● ABOUT THIS EXERCISE
Keeping every word the same, give again only the lines from the one with "Student: And heavy-chain S33N alone?" through the end of the data, both included, and leave every picture out.

——————————

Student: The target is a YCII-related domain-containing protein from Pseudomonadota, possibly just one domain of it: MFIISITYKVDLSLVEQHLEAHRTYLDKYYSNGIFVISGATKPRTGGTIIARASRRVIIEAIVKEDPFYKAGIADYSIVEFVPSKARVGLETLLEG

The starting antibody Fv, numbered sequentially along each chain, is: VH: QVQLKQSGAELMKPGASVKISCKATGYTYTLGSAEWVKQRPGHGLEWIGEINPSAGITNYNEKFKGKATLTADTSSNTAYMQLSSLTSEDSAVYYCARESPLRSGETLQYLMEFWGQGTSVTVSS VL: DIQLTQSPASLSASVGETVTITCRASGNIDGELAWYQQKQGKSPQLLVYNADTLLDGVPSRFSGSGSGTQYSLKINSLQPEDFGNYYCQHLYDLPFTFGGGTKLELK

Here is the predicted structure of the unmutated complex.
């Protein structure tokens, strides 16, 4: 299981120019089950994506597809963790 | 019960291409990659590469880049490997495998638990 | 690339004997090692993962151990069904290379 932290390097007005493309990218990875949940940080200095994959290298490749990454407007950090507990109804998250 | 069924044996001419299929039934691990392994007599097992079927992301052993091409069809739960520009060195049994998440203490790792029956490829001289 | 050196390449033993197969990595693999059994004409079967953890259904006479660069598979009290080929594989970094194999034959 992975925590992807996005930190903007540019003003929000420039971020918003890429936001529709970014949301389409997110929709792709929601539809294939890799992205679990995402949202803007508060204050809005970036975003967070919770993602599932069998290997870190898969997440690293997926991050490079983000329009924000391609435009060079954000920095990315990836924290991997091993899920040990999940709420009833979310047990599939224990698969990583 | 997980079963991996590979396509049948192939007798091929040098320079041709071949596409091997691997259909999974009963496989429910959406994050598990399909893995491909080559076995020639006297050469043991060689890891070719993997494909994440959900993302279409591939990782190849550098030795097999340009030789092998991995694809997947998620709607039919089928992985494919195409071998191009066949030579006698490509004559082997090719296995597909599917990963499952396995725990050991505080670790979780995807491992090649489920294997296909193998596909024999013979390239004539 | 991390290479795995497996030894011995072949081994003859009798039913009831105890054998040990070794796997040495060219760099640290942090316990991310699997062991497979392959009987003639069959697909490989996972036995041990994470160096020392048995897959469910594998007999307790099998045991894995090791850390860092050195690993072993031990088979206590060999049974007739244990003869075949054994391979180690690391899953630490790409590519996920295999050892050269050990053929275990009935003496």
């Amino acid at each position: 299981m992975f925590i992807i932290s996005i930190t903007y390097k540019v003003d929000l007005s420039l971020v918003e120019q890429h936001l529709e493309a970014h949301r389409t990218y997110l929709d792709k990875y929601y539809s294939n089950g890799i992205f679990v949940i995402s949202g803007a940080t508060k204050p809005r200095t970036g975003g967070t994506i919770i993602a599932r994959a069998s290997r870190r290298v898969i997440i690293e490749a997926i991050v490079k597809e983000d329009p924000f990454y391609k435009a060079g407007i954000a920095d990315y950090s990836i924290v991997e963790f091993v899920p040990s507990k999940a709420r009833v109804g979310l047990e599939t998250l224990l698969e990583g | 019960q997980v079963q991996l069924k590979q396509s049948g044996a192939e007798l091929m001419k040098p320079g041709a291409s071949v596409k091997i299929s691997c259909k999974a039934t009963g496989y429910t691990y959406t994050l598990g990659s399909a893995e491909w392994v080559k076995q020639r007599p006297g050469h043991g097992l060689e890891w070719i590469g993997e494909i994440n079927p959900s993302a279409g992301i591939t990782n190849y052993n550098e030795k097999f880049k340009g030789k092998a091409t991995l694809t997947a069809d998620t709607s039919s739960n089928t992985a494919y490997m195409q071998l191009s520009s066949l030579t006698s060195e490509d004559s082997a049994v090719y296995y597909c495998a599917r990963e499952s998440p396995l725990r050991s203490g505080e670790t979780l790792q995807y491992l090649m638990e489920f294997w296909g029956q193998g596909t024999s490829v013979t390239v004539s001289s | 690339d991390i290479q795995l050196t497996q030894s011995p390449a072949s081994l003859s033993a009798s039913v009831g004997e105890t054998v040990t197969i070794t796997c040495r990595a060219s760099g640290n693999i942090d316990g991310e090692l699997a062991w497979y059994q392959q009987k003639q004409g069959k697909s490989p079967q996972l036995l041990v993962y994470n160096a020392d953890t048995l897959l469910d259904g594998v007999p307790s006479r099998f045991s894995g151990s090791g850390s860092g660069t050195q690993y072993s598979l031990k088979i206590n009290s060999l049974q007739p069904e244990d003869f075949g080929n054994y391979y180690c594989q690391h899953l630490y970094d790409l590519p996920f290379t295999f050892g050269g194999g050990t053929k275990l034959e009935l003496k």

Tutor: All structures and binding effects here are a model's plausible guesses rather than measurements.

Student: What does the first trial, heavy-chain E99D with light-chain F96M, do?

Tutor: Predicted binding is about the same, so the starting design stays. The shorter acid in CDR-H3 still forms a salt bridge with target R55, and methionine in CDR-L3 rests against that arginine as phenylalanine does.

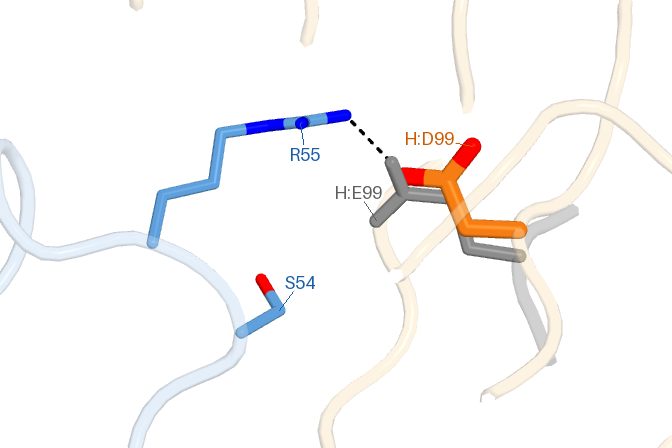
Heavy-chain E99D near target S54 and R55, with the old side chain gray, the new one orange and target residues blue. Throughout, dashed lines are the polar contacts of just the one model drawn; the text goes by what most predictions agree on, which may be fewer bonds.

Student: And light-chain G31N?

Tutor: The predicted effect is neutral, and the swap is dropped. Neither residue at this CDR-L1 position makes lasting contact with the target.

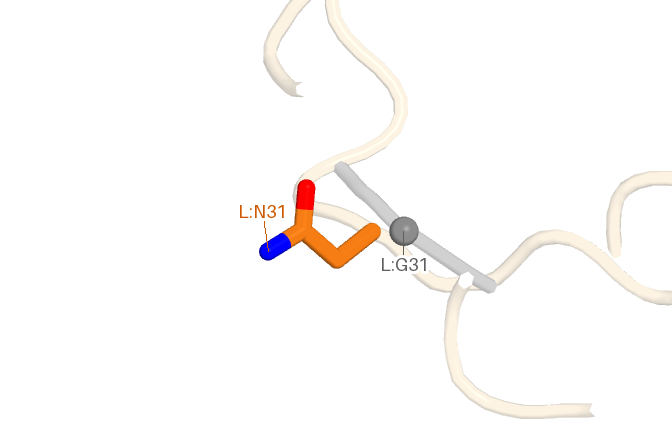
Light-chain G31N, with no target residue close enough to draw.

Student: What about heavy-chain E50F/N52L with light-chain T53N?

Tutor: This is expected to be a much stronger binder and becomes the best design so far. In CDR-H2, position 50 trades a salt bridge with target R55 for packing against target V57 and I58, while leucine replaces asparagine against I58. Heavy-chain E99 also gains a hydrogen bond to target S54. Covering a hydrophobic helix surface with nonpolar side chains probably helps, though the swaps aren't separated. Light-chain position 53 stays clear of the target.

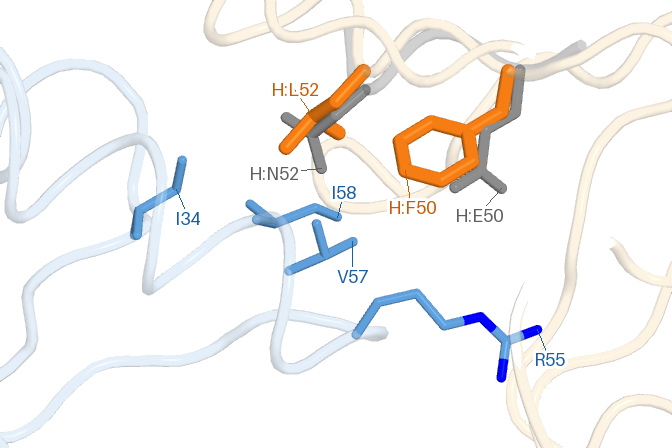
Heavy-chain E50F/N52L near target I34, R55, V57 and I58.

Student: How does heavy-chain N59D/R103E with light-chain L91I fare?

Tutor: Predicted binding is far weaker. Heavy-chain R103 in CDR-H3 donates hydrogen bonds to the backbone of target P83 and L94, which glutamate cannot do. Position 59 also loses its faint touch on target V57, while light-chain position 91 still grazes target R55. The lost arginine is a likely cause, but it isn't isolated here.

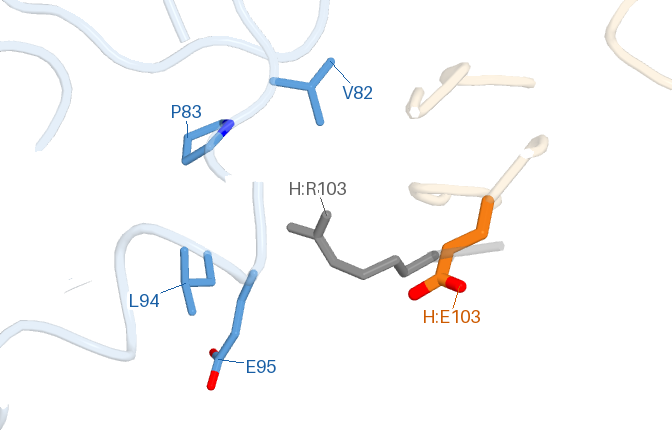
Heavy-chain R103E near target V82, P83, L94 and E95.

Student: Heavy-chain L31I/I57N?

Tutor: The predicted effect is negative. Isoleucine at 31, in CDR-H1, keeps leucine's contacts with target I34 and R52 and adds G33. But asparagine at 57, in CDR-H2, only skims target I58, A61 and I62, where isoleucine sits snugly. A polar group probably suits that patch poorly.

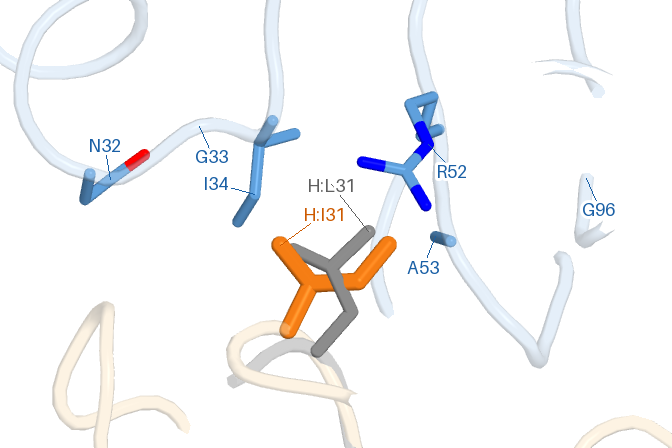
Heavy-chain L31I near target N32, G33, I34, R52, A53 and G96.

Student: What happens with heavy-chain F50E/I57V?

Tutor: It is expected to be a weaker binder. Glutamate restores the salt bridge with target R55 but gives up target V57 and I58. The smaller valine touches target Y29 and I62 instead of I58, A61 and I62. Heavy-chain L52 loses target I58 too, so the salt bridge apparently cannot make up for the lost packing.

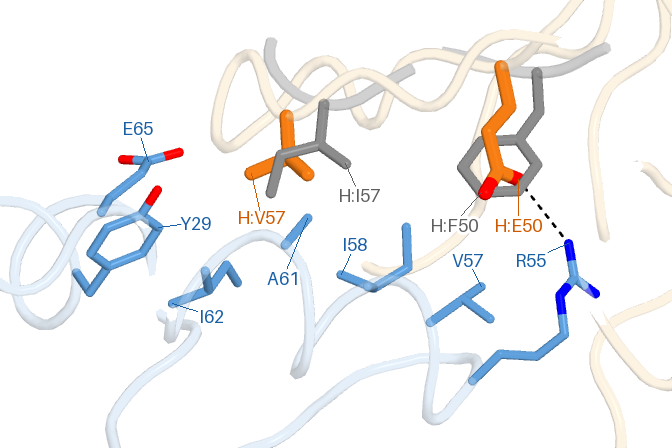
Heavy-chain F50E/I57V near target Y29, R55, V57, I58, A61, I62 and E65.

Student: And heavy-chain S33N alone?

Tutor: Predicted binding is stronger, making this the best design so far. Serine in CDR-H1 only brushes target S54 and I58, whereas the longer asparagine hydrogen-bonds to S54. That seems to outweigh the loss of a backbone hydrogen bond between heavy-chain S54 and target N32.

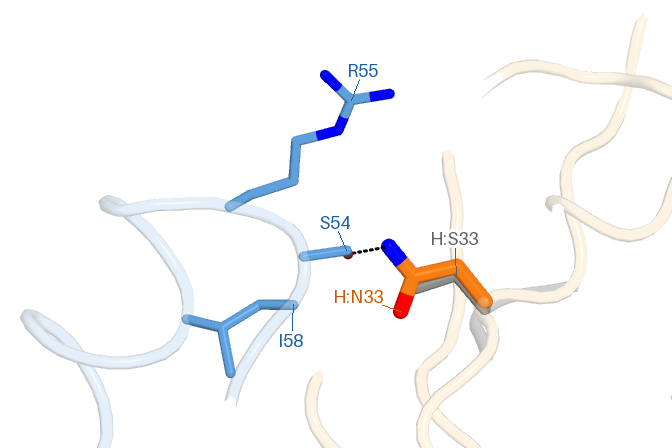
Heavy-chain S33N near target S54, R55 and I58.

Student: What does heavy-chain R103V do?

——————————

● OUTPUT FOR THIS EXERCISE
Student: And heavy-chain S33N alone?

Tutor: Predicted binding is stronger, making this the best design so far. Serine in CDR-H1 only brushes target S54 and I58, whereas the longer asparagine hydrogen-bonds to S54. That seems to outweigh the loss of a backbone hydrogen bond between heavy-chain S54 and target N32.

Heavy-chain S33N near target S54, R55 and I58.

Student: What does heavy-chain R103V do?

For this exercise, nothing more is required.